To safeguard a European reform and protect it from spectacular attacks and inflows and outflows of capital, the EU must drop the dogma of the absolute freedom of capital transactions. This is less revolutionary than it sounds to neoliberal ears. In the EU treaty, a series of political and economic exceptions from the freedom of capital transactions are provided. These include the "extraordinary circumstances" in Article 59 in which "capital movements toward or from third countries seriously disturb or threaten to disturb the functioning of the economic and currency union." In such extraordinary circumstances, the EU can take the necessary protective measures for six months "if this is absolutely required."

With all necessary political concentration on the immediate steps and far-reaching reforms for the stabilization and reorganization of the financial markets, the limits of such a policy should not be ignored. The driving forces for finance market-driven capitalism are neither in the insatiable greed and speculative mania of people nor in the excessive awarding of credits of banks. Rather they lie firstly in the redistribution of incomes and assets over decades from bottom to the top. This redistribution created a constantly growing accumulation of financial assets at the top of society that was not channeled back in the reproductive cycle since those at the bottom lacked purchasing power.

Secondly, this accumulation is speeded up by the privatization of pension systems. Pension insurance contributions paid out directly to pensioners in the solidarity transfer system shifted in the long-term as a result of the change to capital-covered systems in private pension funds on the capital markets.

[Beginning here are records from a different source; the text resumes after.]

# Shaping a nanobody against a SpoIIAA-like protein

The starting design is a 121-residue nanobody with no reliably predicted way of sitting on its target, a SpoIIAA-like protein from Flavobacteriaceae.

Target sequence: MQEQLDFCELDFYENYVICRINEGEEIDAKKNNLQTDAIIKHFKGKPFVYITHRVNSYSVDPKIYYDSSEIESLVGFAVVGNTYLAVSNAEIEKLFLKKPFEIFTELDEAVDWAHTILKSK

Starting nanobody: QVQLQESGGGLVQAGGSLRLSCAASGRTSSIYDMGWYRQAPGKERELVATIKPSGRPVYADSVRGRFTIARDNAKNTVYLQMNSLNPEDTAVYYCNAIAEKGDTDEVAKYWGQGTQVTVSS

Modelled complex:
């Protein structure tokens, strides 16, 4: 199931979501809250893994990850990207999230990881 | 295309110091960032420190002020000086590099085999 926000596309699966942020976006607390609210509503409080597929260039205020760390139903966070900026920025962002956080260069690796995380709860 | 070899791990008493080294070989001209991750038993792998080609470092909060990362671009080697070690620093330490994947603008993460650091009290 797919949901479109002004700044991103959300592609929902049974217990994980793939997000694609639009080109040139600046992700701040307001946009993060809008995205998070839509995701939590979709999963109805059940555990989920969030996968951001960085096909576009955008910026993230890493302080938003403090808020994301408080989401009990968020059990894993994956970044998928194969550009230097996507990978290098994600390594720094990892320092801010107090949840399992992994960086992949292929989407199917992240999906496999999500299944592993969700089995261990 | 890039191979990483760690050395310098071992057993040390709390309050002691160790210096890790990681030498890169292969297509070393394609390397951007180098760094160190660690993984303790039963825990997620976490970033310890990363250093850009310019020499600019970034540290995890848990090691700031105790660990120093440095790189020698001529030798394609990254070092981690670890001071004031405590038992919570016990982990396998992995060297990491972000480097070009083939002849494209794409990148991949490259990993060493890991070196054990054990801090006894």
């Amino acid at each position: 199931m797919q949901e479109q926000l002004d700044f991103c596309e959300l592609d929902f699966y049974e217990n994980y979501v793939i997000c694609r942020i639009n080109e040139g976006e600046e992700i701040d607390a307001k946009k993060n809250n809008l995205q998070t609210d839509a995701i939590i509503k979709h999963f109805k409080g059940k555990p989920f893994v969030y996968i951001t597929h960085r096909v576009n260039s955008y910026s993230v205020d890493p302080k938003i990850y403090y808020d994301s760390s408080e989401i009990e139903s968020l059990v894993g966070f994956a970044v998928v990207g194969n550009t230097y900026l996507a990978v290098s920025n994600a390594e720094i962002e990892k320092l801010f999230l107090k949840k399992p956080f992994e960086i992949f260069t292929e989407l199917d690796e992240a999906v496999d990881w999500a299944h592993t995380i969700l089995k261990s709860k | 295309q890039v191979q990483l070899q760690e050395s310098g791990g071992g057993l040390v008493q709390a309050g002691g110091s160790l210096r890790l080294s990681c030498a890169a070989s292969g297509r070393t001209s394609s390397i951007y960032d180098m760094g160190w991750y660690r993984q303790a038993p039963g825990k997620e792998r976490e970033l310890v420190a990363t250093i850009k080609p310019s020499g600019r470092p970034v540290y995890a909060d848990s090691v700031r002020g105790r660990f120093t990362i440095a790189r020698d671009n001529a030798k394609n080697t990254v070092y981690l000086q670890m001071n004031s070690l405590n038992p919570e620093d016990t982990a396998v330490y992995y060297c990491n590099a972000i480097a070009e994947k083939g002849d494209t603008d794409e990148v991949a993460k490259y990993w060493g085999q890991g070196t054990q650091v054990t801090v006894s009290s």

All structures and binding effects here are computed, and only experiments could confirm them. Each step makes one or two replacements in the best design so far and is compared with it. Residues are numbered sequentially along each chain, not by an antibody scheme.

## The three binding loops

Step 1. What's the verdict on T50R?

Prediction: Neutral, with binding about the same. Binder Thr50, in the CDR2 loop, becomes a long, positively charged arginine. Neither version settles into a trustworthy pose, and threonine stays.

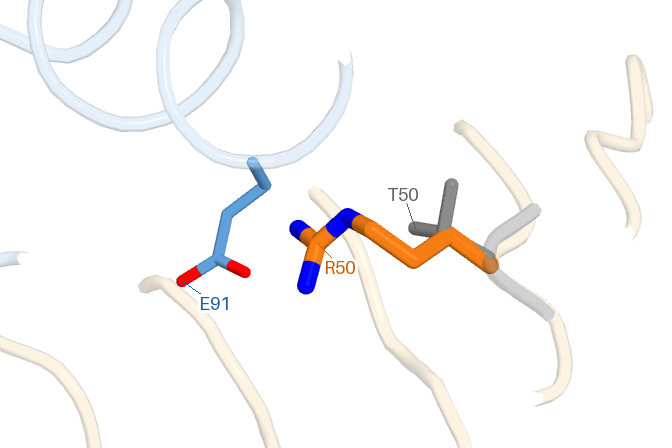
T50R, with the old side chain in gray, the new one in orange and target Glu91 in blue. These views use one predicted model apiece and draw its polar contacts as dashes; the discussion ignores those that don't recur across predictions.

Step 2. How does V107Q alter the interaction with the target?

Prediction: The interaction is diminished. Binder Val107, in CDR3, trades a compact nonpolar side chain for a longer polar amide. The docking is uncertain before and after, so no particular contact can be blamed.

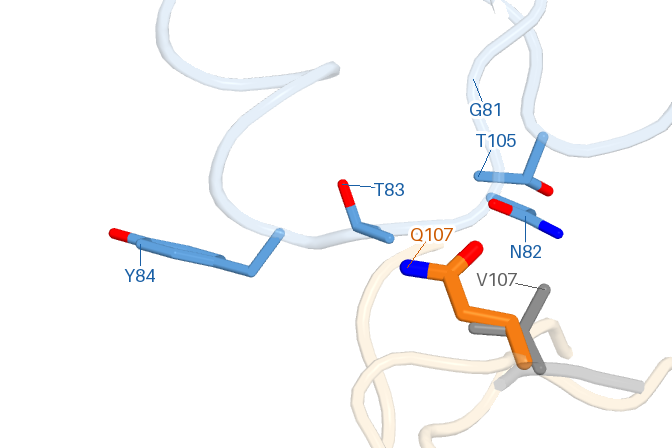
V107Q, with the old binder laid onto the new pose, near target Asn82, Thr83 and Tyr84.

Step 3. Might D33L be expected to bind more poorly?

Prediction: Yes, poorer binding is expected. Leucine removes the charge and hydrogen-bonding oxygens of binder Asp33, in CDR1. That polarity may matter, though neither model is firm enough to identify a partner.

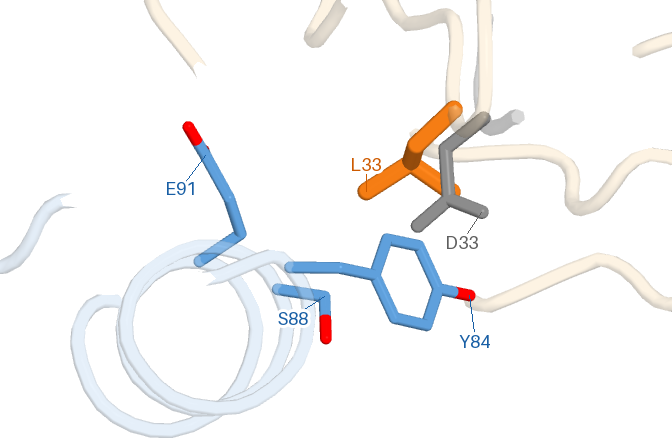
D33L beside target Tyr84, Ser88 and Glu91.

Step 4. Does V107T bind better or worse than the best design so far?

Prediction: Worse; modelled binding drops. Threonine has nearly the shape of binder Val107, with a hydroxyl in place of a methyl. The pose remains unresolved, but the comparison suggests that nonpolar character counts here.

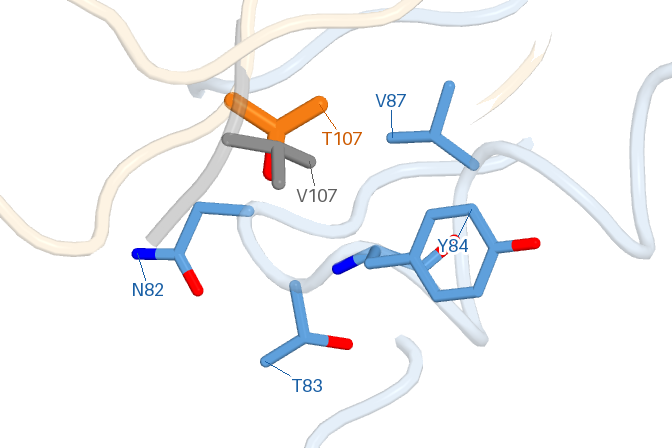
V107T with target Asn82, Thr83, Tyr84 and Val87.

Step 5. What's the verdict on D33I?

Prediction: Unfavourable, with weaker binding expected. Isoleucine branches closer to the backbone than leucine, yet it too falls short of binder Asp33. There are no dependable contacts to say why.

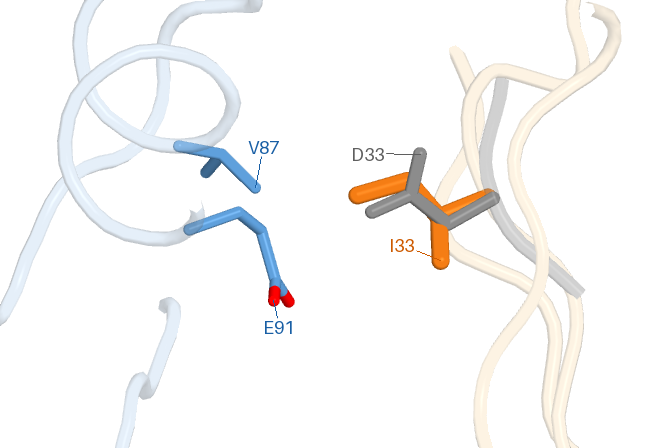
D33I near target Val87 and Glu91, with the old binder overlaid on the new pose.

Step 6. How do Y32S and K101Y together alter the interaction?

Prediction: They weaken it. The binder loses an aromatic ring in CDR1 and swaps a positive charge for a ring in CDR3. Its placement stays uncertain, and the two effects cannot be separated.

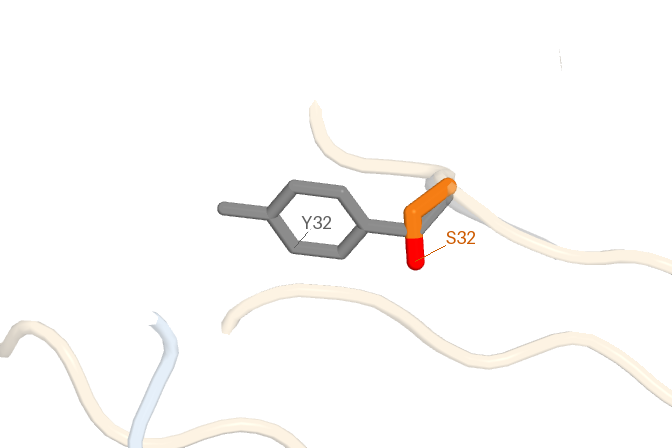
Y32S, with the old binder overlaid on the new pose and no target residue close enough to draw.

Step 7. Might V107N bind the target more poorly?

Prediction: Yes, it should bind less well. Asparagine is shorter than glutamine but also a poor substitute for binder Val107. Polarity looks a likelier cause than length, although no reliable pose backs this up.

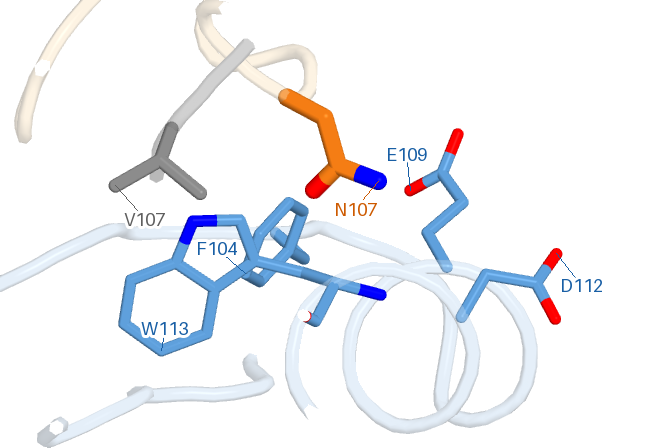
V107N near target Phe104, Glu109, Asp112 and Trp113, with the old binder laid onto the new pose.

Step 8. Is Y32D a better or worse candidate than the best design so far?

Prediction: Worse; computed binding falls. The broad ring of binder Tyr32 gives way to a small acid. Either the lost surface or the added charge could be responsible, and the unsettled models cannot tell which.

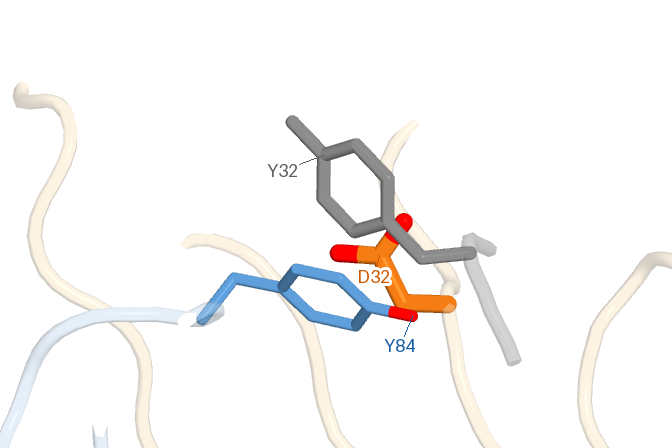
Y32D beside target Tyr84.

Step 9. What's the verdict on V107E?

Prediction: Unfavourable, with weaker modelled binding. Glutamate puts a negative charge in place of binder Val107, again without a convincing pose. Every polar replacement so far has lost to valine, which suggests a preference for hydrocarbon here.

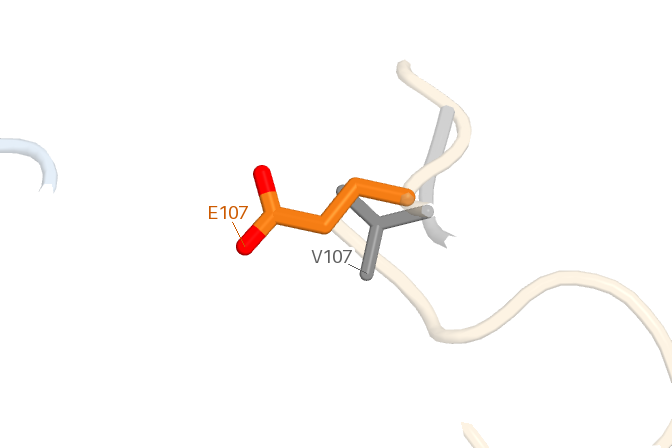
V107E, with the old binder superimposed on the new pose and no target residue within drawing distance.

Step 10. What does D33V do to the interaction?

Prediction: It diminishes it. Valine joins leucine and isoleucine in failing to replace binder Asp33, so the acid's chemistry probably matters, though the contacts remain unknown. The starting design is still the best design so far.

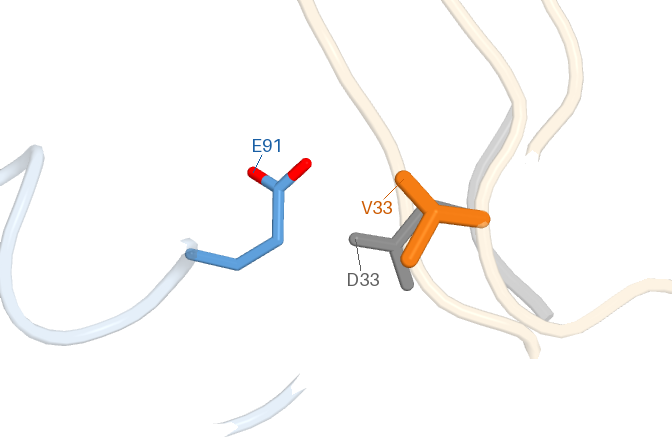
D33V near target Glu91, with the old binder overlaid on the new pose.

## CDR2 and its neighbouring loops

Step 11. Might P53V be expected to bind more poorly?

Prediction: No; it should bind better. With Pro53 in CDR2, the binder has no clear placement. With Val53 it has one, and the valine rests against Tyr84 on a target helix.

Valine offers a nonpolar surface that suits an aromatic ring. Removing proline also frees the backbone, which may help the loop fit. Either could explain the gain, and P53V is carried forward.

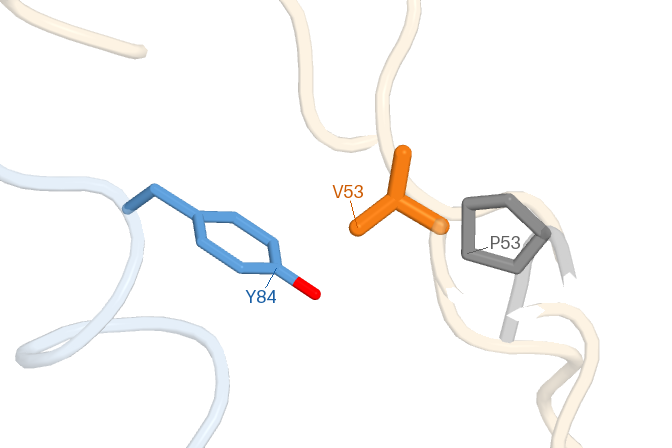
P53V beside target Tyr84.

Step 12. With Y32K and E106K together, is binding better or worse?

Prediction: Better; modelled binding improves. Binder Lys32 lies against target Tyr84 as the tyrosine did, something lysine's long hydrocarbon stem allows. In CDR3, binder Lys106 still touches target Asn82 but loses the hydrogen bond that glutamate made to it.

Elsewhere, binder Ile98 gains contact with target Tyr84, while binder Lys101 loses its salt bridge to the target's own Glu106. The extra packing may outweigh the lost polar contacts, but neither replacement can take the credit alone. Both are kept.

These two-mega trends create pressure that drives financial investors to seek new sources of profit for the wealthy and to trust increasingly risky strategies. A reversal of these two mega-trends is necessary to reduce the pressure and thus give a stable long-term foundation to the new structure of the financial sector: a clearly more equal and just distribution of incomes and assets and building a solidarity financing of old-age security. Both go far beyond financial market policy. Essential pillars of a democratic macro-, distribution- and social policy are involved. In their framework, the reorganized financial markets could then play their important and useful role.